Croatie-Turquie, les clés du match
EURO2008•Le deuxième quart de finale de cet Euro 2008 oppose deux outsiders. Tour d’horizon des duels à suivre…Antoine Maes (à Vienne)
Deux grosses cotes au parcours différent. Turcs et Croates s’affrontent demain à Vienne pour une place en demi-finale. Si les hommes de Slaven Bilic ont bouclé leur phase de poule en gagnant leurs trois matchs, ceux de Fatih Terim sont passés par un trou de souris en signant l’exploit de la compétition face aux Tchèques (0-2, puis 3-2). 20minutes.fr scrute ces un-contre-un qui seront décisifs.
Servet/Olic
Servet Cetin, la tour de contrôle (1m91) de la défense turque, va avoir du boulot.

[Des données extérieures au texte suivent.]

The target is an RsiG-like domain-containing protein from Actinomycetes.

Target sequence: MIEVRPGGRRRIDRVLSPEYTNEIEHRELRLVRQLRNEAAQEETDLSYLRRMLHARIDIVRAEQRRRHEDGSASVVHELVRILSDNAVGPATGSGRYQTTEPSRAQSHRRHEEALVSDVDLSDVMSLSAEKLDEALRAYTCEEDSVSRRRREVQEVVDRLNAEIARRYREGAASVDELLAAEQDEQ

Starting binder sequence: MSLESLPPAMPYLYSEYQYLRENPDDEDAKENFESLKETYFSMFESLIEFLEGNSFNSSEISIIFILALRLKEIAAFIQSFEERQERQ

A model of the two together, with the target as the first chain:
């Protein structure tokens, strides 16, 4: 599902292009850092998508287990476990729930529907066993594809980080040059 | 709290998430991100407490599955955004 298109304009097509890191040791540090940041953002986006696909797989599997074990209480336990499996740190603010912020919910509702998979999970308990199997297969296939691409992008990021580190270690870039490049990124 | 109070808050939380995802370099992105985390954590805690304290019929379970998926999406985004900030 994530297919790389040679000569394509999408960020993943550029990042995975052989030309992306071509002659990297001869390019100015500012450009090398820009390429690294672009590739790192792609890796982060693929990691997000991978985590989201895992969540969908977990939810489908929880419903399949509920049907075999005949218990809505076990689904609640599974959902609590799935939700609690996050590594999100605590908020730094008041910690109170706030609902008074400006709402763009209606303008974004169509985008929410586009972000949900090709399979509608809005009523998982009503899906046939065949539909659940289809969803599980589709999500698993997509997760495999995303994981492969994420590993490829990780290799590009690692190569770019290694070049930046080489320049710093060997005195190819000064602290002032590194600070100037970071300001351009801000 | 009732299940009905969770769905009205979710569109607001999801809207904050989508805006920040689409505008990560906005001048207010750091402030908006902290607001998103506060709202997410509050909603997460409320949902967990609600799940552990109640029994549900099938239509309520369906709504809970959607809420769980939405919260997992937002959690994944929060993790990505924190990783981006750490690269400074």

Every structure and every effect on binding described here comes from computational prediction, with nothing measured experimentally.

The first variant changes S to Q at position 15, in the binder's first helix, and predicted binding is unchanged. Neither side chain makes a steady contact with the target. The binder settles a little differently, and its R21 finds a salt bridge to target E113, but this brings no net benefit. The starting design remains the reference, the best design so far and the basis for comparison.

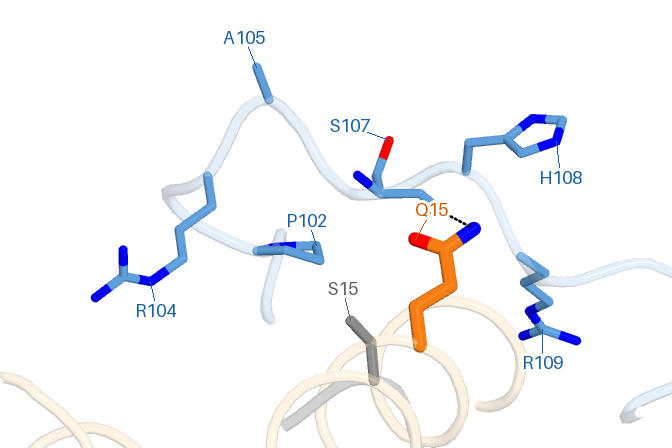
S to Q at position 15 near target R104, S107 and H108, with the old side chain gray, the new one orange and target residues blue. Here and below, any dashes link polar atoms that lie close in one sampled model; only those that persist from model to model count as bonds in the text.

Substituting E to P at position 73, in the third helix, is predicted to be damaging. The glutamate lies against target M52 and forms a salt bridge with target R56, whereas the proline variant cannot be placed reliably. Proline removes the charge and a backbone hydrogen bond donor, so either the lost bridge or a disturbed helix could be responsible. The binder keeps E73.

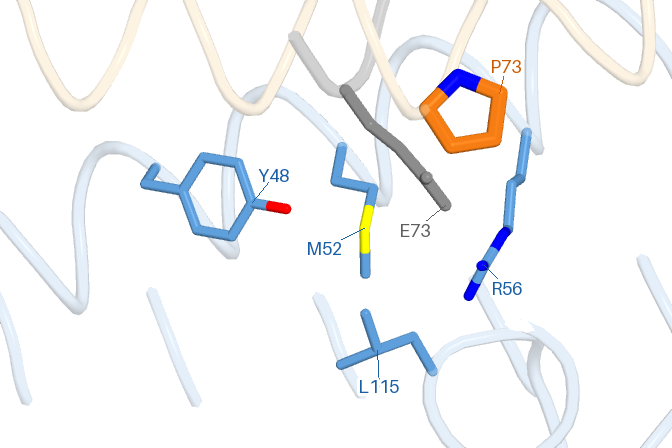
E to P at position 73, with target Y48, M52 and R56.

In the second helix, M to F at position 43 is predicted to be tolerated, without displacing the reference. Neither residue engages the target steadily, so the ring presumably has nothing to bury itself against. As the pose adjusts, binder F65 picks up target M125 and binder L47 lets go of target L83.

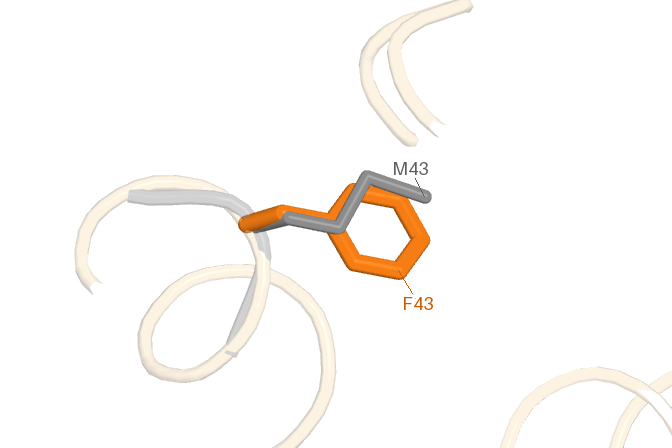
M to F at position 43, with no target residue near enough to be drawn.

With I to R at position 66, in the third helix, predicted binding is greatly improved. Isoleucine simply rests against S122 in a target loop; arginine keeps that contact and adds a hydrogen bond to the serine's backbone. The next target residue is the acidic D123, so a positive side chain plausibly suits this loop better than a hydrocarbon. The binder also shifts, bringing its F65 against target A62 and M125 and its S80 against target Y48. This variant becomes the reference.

Sa grande taille ne devrait lui être d’aucune utilité face au jeu court des Croates. Face à lui, il trouvera le très remuant Ivica Olic. Le seul attaquant de pointe de Slaven Bilic est un poison qui rôde sans cesse dans la surface de réparation adverse. Si le défenseur turc parvient à empêcher l’attaquant de Hambourg à installer son jeu tout en remise, alors il pourrait bien du même coup annihiler une bonne partie des options croates.
Topal/Modric
Peut-être le duel le plus important. Parce que Luka Modric est le patron du jeu croate, et que personne dans ce tournoi n’a encore trouvé le moyen de le freiner. Le milieu de terrain défensif turc sait qu’une bonne partie des espoirs de son équipe repose sur lui. Tiendra-t-il le choc? Titulaire pour la première fois contre les Tchèques (3-2), il ne compte que six sélections. L’effet de surprise jouera peut-être pour lui.
Nihat/R. Kovac
Si la Turquie a signé le meilleur scénario de la compétition contre les Tchèques, elle le doit en grande partie à Nihat. L’attaquant de Villarreal, 18 buts en Liga cette saison avec Villarreal, est l’âme de l’équipe. Redoutable buteur, il ne laissera pas passer autant d’opportunités que les Gomez, Linz ou Zewlakow, les derniers dont a dû s’occuper Robert Kovac. Le solide défenseur central croate n’a pas encore passé de test d’envergure dans cette compétition. Avec presque 400 matchs pros derrière lui, le frère de Niko Kovac a du métier.
Terim/Bilic
Le 4e arbitre devrait porter un casque bleu. Car en proposant ce duel, l’Euro s’est offert l’affrontement des deux entraîneurs les plus chauds du moment. Chemise ouverte sur le torse, bronzage «made in Antalya», Fatih Terim sera à trois mètres de Slaven Bilic, tronche de rockeur, cernes jusqu’aux genoux et boucle à l’oreille gauche. Si le Turc est un pro du coaching, comme face aux Tchèques, le Croate est du genre à vous décortiquer le jeu de l’adversaire, comme l’a montré la victoire face à l’Allemagne. Poker ou échec, choisissez votre camp.